*** Opening Dataset content ***

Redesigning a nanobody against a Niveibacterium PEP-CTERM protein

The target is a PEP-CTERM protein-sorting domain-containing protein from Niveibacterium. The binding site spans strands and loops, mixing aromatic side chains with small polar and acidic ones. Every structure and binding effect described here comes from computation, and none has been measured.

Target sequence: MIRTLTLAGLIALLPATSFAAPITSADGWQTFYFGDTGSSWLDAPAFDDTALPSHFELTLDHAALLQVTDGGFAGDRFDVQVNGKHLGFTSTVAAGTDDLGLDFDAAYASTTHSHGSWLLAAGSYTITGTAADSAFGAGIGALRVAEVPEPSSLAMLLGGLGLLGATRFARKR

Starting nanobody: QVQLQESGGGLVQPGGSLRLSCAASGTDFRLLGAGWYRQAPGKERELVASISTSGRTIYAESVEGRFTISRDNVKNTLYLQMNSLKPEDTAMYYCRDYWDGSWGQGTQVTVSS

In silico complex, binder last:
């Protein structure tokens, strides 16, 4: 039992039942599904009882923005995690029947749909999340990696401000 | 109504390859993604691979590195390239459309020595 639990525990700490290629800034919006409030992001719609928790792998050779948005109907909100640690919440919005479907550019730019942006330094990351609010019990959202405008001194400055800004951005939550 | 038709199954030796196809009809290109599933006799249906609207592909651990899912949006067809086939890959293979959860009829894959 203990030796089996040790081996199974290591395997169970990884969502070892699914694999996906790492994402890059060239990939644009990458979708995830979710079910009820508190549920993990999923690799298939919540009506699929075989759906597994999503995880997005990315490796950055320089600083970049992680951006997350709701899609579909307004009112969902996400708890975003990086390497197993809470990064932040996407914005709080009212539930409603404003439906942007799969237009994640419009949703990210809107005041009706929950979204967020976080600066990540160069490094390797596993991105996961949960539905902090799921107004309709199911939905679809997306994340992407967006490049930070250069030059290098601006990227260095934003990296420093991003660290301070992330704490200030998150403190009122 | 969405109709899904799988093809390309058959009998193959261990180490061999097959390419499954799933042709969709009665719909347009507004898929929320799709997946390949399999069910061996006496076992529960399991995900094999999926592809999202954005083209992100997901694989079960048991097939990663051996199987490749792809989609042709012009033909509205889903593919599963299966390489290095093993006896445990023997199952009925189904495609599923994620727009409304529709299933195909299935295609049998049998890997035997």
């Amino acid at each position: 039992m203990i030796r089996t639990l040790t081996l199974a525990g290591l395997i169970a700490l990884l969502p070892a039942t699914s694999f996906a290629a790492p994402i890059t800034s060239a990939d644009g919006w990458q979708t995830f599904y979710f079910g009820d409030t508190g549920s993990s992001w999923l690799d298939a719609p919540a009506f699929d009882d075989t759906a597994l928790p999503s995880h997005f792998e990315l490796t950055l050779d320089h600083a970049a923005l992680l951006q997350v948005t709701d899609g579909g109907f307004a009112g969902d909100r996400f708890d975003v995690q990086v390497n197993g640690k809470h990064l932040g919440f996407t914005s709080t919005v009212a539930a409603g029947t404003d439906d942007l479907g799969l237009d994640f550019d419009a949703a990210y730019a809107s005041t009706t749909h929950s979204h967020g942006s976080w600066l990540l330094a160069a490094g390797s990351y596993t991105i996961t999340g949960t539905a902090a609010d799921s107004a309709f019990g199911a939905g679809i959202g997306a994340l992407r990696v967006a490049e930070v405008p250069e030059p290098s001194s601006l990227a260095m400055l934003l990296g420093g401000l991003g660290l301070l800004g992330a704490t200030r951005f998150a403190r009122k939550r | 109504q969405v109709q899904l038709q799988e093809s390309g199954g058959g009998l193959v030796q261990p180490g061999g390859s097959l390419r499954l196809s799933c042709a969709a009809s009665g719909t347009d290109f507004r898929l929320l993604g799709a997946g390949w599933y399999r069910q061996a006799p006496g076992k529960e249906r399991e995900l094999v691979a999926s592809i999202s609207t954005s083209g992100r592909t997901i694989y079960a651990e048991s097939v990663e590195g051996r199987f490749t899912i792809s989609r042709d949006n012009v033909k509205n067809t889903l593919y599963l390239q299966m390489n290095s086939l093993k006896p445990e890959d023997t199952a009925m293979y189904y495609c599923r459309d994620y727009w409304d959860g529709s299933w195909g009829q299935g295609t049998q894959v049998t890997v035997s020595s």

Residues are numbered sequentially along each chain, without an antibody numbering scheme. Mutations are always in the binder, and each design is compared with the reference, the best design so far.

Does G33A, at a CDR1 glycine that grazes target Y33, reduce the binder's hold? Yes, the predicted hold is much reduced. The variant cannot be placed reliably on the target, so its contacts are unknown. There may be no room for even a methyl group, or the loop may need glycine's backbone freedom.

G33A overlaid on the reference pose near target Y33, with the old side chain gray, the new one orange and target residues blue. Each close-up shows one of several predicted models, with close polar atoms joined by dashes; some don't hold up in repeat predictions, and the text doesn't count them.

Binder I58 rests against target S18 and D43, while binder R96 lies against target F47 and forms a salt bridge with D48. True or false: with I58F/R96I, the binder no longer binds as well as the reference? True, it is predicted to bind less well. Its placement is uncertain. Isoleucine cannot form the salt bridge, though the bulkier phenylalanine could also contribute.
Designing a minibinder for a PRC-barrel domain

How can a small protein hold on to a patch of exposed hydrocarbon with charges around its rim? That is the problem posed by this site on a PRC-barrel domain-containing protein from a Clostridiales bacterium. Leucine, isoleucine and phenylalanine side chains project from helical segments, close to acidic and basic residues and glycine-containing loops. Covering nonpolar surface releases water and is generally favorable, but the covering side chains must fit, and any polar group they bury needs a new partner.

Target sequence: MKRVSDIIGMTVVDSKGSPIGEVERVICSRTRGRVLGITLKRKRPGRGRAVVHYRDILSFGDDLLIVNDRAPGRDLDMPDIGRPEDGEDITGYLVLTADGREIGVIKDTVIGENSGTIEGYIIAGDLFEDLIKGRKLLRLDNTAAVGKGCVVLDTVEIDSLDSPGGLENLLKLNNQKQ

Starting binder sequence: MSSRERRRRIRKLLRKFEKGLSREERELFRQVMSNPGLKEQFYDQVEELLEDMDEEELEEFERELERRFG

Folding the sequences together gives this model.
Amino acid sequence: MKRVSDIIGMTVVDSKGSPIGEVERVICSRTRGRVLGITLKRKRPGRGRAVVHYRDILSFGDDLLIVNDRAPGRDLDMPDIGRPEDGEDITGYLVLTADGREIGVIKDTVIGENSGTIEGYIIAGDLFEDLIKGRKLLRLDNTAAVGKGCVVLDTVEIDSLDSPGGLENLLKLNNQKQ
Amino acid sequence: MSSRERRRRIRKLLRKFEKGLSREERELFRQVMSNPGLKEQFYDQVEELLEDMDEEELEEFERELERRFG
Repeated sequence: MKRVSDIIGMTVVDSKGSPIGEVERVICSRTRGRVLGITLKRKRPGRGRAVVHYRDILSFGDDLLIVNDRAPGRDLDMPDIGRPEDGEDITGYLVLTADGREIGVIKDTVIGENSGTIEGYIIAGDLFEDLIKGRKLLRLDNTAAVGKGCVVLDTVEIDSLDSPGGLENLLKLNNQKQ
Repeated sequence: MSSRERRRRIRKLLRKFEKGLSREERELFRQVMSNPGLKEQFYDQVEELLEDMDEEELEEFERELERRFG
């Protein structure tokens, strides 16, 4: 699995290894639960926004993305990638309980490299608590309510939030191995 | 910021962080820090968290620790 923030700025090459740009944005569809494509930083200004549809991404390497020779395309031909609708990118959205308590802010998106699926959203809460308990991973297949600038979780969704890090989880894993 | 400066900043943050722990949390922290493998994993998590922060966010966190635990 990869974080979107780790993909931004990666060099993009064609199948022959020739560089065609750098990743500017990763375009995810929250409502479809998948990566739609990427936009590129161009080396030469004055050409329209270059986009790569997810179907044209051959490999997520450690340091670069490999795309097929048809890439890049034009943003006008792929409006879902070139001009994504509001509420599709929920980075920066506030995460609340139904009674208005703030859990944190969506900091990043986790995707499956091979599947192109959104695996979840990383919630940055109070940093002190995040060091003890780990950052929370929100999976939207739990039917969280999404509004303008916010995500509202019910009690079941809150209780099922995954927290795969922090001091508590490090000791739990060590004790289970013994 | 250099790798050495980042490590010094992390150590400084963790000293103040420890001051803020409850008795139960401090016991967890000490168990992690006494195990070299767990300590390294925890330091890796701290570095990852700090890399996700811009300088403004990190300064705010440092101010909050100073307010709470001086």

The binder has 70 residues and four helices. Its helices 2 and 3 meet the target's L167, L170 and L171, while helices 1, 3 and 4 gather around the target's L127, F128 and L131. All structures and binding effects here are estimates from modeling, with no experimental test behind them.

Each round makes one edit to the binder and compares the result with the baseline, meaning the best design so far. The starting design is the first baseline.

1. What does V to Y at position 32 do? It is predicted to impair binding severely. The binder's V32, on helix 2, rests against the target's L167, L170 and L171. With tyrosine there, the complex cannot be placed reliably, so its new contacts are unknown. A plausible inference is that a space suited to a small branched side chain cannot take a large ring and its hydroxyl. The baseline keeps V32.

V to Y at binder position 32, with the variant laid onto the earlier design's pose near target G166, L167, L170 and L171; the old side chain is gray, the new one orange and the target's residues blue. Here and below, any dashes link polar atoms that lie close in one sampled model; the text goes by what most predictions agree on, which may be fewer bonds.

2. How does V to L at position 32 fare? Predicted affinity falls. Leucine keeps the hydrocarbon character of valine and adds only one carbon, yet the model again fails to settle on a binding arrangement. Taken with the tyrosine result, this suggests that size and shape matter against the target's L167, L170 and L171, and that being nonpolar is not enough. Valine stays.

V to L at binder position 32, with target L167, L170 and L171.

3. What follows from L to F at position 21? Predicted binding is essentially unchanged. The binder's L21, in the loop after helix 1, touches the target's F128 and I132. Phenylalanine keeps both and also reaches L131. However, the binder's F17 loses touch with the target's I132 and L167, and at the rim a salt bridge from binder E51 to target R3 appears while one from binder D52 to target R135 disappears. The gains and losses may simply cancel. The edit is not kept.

*** Closing Dataset content ***
*** Opening Dataset content ***

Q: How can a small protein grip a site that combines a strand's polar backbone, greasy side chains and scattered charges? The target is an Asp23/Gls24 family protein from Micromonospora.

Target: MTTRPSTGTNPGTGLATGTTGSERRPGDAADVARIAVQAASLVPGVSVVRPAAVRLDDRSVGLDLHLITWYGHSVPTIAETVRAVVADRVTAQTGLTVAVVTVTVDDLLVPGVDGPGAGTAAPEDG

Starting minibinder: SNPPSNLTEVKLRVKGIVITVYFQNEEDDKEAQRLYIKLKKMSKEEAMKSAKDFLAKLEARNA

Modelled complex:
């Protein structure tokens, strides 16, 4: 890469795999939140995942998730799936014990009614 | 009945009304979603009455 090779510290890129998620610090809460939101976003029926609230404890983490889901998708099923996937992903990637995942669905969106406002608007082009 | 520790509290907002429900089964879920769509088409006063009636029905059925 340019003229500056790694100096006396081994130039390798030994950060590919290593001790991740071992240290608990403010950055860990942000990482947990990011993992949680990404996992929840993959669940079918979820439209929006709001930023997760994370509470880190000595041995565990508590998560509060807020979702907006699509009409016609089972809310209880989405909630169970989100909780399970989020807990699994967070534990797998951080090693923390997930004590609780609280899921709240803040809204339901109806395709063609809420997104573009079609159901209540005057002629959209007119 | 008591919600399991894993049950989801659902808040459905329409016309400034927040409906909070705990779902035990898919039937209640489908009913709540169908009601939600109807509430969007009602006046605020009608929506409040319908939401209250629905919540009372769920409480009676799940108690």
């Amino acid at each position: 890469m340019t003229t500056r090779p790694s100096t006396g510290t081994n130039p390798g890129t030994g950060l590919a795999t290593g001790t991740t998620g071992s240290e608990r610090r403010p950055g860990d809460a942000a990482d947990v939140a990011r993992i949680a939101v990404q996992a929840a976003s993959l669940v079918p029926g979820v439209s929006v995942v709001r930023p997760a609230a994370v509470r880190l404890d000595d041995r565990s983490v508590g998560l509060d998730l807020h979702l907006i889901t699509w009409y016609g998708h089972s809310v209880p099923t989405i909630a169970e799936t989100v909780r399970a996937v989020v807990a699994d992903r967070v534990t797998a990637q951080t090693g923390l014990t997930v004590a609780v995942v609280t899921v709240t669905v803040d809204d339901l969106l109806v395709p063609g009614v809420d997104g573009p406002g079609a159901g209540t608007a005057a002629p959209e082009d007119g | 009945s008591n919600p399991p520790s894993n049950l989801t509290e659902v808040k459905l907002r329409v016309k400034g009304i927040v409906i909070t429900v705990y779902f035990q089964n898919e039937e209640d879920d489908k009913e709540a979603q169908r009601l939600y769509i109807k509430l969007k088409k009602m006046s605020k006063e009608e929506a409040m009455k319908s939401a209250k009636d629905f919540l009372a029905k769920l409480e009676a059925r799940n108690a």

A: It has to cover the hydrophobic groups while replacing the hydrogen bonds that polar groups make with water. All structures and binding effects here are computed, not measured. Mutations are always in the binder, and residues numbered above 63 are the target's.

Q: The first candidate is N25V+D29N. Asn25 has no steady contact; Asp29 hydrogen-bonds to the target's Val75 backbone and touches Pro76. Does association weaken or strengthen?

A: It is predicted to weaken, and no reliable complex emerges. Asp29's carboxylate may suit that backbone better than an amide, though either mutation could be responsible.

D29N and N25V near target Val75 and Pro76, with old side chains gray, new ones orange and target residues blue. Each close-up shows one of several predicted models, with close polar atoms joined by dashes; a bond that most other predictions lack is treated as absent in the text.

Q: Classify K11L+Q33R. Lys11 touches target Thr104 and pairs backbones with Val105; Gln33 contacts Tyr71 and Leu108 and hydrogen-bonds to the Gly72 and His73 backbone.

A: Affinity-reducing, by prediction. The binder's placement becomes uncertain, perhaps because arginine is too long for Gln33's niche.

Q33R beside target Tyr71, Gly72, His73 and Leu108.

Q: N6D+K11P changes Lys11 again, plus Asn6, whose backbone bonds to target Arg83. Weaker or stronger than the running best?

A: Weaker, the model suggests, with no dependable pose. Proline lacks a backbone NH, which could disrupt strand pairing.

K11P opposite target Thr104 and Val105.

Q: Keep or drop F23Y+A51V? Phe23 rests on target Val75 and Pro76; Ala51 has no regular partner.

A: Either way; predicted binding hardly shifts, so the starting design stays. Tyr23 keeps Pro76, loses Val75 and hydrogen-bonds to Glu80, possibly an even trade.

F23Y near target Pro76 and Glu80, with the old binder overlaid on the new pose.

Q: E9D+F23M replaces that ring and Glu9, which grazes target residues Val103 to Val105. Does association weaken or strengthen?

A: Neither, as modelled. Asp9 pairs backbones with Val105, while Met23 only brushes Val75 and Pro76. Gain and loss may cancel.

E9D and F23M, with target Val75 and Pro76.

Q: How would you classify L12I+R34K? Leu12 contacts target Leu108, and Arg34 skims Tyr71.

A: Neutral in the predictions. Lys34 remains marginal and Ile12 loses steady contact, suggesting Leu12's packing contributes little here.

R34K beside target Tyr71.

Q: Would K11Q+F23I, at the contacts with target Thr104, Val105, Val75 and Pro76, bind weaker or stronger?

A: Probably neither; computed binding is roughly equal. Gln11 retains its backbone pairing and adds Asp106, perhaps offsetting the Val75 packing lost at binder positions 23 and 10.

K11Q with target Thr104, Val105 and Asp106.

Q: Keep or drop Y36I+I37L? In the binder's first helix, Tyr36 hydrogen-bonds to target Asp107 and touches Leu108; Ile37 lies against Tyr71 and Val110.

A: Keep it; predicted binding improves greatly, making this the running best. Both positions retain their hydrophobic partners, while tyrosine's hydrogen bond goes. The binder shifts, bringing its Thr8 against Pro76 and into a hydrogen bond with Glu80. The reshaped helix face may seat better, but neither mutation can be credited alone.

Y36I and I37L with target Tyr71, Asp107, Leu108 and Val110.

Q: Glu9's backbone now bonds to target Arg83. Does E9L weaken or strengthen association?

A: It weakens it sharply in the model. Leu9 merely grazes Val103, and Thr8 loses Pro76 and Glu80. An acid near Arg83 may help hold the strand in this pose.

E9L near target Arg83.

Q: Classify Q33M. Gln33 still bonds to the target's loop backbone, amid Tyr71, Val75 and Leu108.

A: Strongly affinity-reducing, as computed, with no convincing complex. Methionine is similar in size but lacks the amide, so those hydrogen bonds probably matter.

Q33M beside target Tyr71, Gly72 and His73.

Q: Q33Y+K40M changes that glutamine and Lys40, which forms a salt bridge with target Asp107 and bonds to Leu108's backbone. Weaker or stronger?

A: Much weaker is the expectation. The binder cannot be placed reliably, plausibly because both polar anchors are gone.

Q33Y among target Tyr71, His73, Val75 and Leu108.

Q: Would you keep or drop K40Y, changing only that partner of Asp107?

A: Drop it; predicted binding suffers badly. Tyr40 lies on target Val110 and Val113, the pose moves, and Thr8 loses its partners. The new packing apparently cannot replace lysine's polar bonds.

*** Closing Dataset content ***

Each line in the entries above, starting at the line with "Residues are numbered" and ending at the line with "Designing a minibinder", is to be printed exactly, and only those lines.

Residues are numbered sequentially along each chain, without an antibody numbering scheme. Mutations are always in the binder, and each design is compared with the reference, the best design so far.

Does G33A, at a CDR1 glycine that grazes target Y33, reduce the binder's hold? Yes, the predicted hold is much reduced. The variant cannot be placed reliably on the target, so its contacts are unknown. There may be no room for even a methyl group, or the loop may need glycine's backbone freedom.

G33A overlaid on the reference pose near target Y33, with the old side chain gray, the new one orange and target residues blue. Each close-up shows one of several predicted models, with close polar atoms joined by dashes; some don't hold up in repeat predictions, and the text doesn't count them.

Binder I58 rests against target S18 and D43, while binder R96 lies against target F47 and forms a salt bridge with D48. True or false: with I58F/R96I, the binder no longer binds as well as the reference? True, it is predicted to bind less well. Its placement is uncertain. Isoleucine cannot form the salt bridge, though the bulkier phenylalanine could also contribute.
Designing a minibinder for a PRC-barrel domain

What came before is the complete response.